The German Studies Department offers a full range of undergraduate courses in German, beginning with elementary German for those with no prior background and progressing to advanced courses on cultural, literary, and historical topics relevant to the German-speaking world. In addition, the department offers courses in Yiddish and on Yiddish culture as well as courses in English on German film, literature, and culture. In addition to its course offerings at Emory, the department has affiliations with semester- and year-long study abroad programs at the universities of Freiburg, Berlin and Vienna, as well as its own eight-week-long summer program in Vienna. For more details on the department's vision, click here.
The department offers both a major and minor in German Studies, and many students combine their study of German with another discipline. For instance, in the past few years German majors and minors have also majored or minored in Biology, Physics, Philosophy, Political Science, Business, History, Sociology, and Italian and then used that combination to go on to pursue careers in medicine, education, law, business, and non-profit work. Click on the links to the left to learn more about the requirements for the major or minor, or make an appointment to speak with the Director of Undergraduate Studies about the study of German at Emory.
Please consult the online Emory College Course Catalogue for a complete overview of the department's course offerings and the class schedules for the courses currently being offered. Those who have studied German before coming to Emory should take the online placement test to determine which course is best suited to their abilities.
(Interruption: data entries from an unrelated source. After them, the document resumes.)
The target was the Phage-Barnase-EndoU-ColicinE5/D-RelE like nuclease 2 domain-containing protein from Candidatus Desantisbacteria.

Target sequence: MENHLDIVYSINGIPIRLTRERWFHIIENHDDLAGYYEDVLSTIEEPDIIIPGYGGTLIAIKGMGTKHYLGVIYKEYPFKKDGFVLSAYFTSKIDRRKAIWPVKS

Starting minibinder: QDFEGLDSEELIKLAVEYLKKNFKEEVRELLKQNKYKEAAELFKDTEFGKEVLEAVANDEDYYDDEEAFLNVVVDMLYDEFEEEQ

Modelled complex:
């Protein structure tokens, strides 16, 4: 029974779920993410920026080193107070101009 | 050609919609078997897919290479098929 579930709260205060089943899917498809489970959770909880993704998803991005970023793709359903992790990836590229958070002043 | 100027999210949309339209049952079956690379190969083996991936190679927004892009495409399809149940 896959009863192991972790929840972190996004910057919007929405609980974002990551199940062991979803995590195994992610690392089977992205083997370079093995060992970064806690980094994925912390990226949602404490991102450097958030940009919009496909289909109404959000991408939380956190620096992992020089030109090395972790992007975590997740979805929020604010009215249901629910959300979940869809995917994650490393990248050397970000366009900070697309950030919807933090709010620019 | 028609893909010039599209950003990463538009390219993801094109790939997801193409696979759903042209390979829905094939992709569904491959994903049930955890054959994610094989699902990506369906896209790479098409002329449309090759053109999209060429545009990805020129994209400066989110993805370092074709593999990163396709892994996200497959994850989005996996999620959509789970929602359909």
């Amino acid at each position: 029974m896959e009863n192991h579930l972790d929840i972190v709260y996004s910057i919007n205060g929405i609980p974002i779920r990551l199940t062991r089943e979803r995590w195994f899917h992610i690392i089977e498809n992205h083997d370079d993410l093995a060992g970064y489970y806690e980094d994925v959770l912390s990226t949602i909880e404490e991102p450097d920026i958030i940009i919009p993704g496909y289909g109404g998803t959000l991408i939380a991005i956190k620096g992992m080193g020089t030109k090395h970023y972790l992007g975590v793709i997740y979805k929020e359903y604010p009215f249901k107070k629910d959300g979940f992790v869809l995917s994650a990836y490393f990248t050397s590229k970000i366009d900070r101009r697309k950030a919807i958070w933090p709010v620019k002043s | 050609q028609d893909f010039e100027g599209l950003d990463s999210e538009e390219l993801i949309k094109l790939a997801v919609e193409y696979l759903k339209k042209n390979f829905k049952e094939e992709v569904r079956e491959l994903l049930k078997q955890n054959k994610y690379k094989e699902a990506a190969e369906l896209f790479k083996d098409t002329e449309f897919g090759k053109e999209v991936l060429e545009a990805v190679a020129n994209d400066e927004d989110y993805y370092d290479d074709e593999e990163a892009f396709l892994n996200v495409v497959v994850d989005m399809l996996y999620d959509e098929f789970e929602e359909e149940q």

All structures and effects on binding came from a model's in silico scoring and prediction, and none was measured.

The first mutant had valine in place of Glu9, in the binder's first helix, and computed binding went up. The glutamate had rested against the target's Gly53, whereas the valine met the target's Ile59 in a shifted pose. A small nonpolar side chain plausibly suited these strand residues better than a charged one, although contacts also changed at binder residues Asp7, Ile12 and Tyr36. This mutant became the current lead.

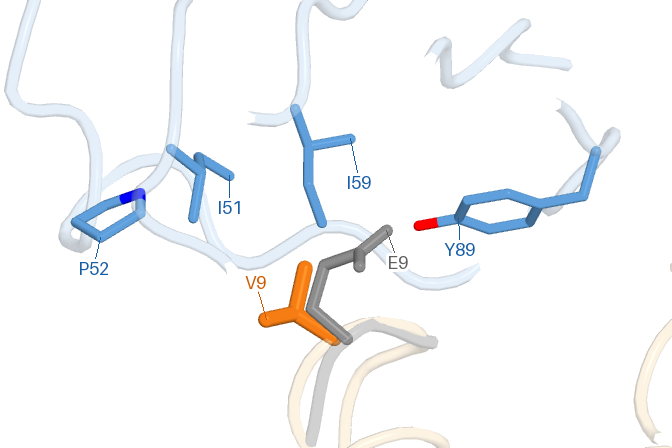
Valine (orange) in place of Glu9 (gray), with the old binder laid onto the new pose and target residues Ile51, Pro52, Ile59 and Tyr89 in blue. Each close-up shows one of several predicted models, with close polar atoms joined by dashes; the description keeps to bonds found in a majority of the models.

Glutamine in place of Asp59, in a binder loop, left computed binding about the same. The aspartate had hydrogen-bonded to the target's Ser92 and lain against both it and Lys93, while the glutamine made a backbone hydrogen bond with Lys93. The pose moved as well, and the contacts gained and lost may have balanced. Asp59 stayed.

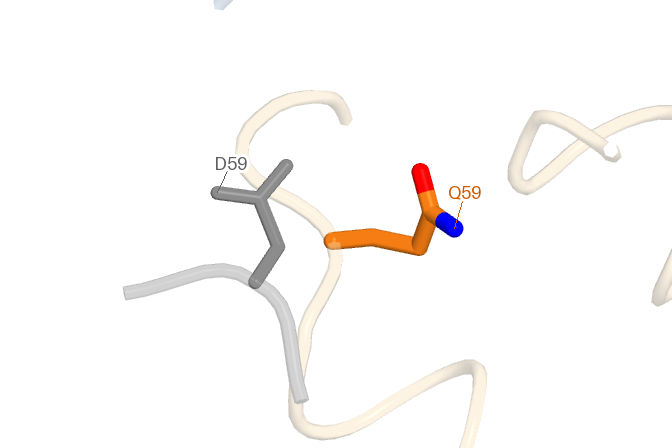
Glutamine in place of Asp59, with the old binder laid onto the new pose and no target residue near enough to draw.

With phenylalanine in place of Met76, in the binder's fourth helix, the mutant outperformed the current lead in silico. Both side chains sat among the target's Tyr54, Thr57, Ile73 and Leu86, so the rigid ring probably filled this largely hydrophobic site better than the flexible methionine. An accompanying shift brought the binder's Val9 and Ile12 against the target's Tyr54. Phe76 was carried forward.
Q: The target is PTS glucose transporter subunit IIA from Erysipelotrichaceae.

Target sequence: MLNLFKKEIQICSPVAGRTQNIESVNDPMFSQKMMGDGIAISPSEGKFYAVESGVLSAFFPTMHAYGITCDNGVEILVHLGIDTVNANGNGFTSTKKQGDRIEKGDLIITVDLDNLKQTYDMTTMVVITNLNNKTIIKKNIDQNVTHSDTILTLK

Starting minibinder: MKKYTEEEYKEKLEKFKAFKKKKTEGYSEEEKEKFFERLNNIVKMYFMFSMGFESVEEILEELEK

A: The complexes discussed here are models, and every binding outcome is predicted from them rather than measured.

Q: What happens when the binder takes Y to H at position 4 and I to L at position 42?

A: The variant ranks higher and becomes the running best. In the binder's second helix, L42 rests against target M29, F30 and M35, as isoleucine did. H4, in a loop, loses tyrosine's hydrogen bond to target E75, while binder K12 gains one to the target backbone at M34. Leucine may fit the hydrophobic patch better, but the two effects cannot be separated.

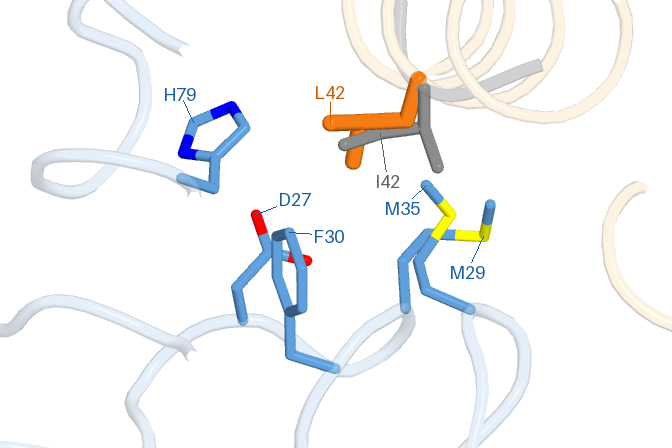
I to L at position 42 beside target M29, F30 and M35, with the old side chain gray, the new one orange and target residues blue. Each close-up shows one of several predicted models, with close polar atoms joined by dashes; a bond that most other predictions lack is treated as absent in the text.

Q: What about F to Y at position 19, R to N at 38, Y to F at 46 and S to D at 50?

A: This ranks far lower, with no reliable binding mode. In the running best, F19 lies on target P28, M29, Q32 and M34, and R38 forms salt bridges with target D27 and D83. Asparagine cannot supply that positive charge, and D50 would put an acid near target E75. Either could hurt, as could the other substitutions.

It is a particularly exciting time to study German at Emory because of the collaborative effort underway within the department to revise its undergraduate curriculum. Central to the curricular reform is the abolition of the division between so-called "language" courses at the lower level of instruction and so-called "content" courses at the upper level. This curricular reform has resulted in a four-year curriculum that integrates the study of language and content at all levels of instruction and articulates how one curricular level builds on the previous level. Moreover, with a much stronger content orientation in the lower levels, students can already begin examining themes, texts, and discourses that (re)signify German-speaking cultures in first-year German, a level of inquiry that typically does not commence until the third year of instruction in a divided curriculum.